A new pick for myself and my audience is NTRI- Nutrisystems- at 27... the financials are compelling- the hi-flier has been beaten down too fast. If you notice once a stock gets out of favor it goes way down to its lows- so thats the time to buy. Once it comes into favor- to my mind the fundamentals of the stock can be a catalyst- the upswing can be good.
I am also adding a new stock- ASYS- at 11.25- its in the solar sector- on the technology side- more on this one - soon.
For now am announcing a rally- relief or recovery or call it what you want- any thing the Fed says or the President for that matter- is discounted. Lets look for a rally- as bargain hunters put their money where it belongs- US market on pullbacks.
We sold JWN at 37 and INFY at 46- am buying both today at 32 and 42 respectively.
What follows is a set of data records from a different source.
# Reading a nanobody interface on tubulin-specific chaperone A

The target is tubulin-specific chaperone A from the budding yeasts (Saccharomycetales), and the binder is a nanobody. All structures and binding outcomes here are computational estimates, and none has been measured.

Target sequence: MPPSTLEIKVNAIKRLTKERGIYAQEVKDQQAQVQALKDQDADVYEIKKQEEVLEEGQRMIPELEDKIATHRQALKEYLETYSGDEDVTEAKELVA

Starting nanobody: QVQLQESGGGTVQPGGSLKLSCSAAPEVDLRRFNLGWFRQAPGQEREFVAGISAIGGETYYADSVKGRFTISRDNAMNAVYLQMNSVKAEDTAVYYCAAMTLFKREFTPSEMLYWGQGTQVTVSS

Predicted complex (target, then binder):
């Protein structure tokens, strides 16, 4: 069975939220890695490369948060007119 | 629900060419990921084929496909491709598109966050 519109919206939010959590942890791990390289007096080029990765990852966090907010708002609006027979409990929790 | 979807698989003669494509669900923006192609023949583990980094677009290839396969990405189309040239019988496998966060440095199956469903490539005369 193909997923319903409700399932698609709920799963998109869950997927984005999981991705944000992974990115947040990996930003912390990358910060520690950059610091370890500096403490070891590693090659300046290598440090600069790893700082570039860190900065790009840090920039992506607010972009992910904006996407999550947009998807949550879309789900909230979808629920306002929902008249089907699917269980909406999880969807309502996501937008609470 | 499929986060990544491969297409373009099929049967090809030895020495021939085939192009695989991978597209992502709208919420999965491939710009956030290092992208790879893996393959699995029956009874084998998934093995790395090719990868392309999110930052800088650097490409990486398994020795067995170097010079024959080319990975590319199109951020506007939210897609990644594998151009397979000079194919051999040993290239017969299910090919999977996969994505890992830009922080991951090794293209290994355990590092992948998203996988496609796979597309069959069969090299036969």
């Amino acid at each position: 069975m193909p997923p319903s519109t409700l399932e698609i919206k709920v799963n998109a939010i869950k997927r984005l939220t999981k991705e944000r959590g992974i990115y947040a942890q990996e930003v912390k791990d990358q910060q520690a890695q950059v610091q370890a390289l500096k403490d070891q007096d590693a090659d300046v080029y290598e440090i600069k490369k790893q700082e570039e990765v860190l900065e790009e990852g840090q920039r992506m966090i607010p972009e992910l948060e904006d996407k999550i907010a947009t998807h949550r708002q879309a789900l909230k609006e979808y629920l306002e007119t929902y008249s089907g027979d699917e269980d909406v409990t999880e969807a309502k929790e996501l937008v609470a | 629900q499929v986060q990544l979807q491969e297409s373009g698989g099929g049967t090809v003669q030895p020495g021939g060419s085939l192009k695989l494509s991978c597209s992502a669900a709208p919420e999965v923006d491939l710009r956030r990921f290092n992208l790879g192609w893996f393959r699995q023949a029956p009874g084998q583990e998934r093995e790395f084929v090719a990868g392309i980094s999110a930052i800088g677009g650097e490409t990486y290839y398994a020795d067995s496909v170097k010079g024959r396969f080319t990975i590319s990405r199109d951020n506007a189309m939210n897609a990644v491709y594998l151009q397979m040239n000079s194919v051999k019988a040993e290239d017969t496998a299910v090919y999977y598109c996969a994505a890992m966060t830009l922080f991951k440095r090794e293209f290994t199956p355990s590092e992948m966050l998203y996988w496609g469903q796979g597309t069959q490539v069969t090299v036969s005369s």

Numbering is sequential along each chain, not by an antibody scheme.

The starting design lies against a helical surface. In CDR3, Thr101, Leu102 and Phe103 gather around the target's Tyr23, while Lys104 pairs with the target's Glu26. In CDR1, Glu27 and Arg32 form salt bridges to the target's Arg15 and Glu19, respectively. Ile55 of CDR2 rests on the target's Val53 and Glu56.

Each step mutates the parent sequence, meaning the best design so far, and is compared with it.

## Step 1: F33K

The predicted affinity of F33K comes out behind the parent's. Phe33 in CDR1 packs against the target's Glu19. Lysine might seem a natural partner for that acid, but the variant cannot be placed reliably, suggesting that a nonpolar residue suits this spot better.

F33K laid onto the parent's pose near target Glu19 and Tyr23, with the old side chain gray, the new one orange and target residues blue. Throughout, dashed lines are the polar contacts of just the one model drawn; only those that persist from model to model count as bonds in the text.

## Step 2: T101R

KSS - at 41 and LOW at 21 look okay- for a few bucks.

More positive sentiment coming up at monas mad market- once she settles down to gettin up in the morning instead of the night- as jet lag holds her tight! Gnite- yawn- see you at more respectable levels tomorrow- DOW 13000 and NASDAQ 2550- at least. S&P had a long run down from 1490 to 1410- well- cant see nothin but some recovery. Whew.
Apologies for the erratic blogs- now will be more accurate and regular. Happy New Year, all!